Лезвие бритвы (илл.: Н. Гришин) - Иван Ефремов
Шрифт:
Интервал:
Закладка:
— А конкретно? — спросила Рита.
— Ну вот, например, мы, наше поколение, считали идеальным героем стойкого, немногословного, сдержанного мужчину. А сейчас на Западе, да и у нас появился тоже герой многих книг и кинофильмов — нежно-чувствительный, а то и вовсе истеричный, болтливый остряк, шумный, резкий, разбросанный. Это, по-моему, возвращение к идеалам Средневековья. И тогда и сейчас это заядлый горожанин, в этом все дело.
— И что тебе не нравится?
— Идеал не нравится. Я считаю его возвратом к старому, худшему изданию человека. Противно, до чего обидчивы и сентиментальны такие молодцы. А за обидчивостью кроется сознание собственной неполноценности, за сентиментальностью — жестокость.
— Ого, Леонид Кириллович,— сказал Гирин,— не ожидал у вас такого классического для психолога подхода! Согласен! Скажу больше — психиатров тревожит новая мода длинных волос у мужчин, кружевных манжет и пестрых рубашек. Это намечается тенденция к женственности, слабости, отсутствию желания быть сильным.
— Позвольте! — раздалось сразу несколько голосов, но резкий звонок в передней прервал разговор.
— Кто бы это мог быть? — недоуменно спросила Екатерина Алексеевна.— Открой, Рита!
В столовую вошел быстрый, суховатый и смуглый человек.
— А, Солтамурад! — приветливо воскликнул профессор.— Очень рад, милости прошу. Товарищи, это Солтамурад Бехоев, товарищ моего ученика Ивернева, который в Индии. Солтамурад — знаток индийских языков!
— Уж и знаток! — поморщился чеченец.— Незрелый еще. Простите, не знал, что у вас гости. Евгения Сергеевна велела зайти, когда буду у вас в Москве, спросить, нет ли чего нового.
— Пока нет. Однако вам придется побыть с нами. Присаживайтесь. Вы чем-то взволнованы?

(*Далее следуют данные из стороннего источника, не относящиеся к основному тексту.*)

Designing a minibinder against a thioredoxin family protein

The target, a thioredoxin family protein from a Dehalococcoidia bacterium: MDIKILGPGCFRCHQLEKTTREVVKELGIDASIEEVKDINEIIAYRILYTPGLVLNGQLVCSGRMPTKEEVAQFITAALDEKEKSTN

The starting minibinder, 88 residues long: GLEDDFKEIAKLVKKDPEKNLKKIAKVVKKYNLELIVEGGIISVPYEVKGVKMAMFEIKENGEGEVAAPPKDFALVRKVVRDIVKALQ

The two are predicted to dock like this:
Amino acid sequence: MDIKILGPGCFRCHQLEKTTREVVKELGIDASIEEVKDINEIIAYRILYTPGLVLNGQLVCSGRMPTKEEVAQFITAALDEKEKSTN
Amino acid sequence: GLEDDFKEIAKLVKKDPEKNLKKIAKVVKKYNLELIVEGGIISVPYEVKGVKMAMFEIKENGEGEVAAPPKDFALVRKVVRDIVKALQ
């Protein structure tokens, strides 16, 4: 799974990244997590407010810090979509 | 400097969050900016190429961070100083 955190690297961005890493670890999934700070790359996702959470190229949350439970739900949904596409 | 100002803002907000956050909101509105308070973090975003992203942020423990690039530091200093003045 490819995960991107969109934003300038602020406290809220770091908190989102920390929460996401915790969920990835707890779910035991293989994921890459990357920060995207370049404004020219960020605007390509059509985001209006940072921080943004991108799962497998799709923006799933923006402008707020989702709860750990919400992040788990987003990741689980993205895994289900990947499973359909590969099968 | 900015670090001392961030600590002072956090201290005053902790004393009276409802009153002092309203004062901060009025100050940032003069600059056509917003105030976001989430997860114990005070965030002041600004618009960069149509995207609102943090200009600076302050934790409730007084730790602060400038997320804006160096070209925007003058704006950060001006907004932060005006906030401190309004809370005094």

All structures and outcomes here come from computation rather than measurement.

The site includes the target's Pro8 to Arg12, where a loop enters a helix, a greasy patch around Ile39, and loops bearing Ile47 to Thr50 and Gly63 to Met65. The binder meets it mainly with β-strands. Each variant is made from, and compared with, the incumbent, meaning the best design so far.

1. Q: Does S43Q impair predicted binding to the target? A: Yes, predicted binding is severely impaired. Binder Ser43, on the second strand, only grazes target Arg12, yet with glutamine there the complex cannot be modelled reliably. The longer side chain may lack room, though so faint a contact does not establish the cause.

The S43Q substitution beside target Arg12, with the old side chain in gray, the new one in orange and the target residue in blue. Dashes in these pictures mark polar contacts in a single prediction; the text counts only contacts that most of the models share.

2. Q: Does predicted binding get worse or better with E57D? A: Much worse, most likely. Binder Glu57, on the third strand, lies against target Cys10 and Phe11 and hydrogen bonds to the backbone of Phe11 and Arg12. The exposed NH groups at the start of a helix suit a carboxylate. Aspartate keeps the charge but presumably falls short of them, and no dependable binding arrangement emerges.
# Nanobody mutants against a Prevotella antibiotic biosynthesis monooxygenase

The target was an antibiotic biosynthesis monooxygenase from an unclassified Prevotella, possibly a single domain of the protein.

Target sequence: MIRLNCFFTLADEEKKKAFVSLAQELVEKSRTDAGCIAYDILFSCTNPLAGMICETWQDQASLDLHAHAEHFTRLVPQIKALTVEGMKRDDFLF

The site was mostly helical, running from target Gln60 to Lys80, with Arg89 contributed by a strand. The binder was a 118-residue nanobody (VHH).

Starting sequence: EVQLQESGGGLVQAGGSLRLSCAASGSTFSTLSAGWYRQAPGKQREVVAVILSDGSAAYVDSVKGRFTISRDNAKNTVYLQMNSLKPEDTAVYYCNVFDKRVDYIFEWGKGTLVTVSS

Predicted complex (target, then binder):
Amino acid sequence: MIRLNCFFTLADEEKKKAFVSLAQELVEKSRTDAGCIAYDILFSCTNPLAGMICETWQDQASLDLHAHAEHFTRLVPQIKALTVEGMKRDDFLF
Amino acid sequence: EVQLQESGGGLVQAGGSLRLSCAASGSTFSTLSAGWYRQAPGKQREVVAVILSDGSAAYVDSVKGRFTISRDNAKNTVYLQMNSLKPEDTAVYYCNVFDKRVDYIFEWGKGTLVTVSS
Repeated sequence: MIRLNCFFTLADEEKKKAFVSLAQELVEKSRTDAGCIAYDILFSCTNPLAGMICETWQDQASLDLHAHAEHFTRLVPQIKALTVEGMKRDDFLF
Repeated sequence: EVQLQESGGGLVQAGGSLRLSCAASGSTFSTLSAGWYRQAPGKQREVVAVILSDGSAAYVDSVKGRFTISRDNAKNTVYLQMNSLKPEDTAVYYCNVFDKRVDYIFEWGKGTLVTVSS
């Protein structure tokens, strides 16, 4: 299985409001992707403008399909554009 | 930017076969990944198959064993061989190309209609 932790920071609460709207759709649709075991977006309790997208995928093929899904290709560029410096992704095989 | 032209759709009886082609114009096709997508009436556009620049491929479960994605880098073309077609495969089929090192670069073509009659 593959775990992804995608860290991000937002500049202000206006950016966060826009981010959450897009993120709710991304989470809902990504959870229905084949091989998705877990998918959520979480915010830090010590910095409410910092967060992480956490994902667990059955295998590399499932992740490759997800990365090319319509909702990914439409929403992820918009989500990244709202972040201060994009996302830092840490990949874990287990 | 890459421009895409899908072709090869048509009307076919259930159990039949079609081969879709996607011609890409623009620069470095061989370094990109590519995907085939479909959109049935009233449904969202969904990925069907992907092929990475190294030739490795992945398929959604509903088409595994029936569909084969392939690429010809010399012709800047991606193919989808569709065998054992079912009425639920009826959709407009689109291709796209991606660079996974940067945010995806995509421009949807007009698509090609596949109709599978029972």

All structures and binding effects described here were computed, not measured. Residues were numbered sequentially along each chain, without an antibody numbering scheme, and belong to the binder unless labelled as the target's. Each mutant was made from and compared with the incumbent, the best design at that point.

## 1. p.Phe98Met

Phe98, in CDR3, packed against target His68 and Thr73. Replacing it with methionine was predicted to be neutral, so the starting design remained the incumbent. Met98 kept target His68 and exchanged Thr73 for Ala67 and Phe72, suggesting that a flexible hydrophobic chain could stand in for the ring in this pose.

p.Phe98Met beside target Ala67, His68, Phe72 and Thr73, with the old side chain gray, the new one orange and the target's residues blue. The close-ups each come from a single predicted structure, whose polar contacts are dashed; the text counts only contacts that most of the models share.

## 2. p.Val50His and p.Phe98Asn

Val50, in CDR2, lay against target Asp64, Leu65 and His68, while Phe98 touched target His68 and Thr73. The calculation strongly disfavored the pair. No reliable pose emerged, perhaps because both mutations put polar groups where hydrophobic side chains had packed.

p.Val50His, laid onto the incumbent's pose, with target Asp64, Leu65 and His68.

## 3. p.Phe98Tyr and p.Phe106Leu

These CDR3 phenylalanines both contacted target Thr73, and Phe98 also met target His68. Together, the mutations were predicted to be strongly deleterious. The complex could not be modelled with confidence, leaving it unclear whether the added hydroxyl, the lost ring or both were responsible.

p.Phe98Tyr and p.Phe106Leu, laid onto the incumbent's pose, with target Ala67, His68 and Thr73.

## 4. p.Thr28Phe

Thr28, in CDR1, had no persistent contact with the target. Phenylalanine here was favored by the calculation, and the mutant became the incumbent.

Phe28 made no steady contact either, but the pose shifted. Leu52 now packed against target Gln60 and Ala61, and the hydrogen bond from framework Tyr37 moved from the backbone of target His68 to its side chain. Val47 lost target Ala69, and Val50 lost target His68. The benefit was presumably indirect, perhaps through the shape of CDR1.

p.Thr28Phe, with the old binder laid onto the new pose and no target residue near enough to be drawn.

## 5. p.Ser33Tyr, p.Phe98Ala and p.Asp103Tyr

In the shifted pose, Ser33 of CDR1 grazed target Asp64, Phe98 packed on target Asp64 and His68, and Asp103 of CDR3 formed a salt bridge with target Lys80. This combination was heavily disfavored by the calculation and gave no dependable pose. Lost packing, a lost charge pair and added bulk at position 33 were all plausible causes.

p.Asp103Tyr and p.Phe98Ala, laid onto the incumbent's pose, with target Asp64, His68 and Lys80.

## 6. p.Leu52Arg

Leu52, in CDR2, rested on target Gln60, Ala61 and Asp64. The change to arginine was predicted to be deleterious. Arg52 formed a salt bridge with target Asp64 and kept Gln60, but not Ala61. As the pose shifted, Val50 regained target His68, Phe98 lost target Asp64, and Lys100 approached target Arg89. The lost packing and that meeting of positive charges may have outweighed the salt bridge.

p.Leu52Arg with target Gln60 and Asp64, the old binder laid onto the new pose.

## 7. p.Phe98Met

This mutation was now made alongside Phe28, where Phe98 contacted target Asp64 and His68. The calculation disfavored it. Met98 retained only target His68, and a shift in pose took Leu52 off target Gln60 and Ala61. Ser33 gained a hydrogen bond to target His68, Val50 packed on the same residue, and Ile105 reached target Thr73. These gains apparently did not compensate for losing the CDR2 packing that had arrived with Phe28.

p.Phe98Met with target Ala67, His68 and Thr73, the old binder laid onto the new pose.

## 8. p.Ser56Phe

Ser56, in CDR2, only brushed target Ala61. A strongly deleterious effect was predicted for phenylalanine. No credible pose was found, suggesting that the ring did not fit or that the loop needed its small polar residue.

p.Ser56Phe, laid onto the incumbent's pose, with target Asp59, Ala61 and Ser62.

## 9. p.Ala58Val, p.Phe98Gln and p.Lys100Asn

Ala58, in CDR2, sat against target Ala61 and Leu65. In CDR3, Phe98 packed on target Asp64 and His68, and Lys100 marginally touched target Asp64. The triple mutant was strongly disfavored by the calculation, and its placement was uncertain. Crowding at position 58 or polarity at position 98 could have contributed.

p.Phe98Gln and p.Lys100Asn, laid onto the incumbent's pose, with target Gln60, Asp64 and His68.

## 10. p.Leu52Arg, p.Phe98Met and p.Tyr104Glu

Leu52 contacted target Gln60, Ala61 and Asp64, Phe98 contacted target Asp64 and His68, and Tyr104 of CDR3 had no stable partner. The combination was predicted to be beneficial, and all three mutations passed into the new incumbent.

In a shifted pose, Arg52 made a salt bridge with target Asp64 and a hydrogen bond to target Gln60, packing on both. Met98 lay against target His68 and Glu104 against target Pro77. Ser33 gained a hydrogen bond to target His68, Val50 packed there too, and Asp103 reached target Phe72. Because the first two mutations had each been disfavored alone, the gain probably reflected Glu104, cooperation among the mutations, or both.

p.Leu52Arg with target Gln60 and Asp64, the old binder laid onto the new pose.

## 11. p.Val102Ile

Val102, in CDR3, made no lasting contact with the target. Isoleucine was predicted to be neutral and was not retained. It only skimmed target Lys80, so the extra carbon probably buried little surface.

— Нет, понимаете, какое дело. Пошел звонить вам по автомату. Один телефон испорчен, стекла в будке выбиты. Другой тоже испорчен, и тоже стекло выбито. Дальше иду, смотрю, вывеска разбита. Мало того, только повернул за угол, в меня из рогатки трах! Я быстрый, приметил мальчишку, побежал, догнал. Паршивец завизжал, будто я его зарезал. Выскочили какие-то люди, орут: «Чего ты дитя бьешь, уходи, пока цел!» Я говорю: «Это не дитя, а хулиган, трус заугольный». А мне кричат: «Сам хулиган, убирайся, скажи спасибо, что в милицию не сдали, видели, как дитя мордовал». Я плюнул и пошел. Обидно, разве так можно детей воспитывать? Кто будет из него, труса паршивого? Напакостил и спрятался, так жить учат? Ему же в коммунизм идти! Слов нет, район у вас красивый, новый, а народ еще не хозяин! Разве хозяин будет портить свое же, обижать людей? Холуй это, а не хозяин!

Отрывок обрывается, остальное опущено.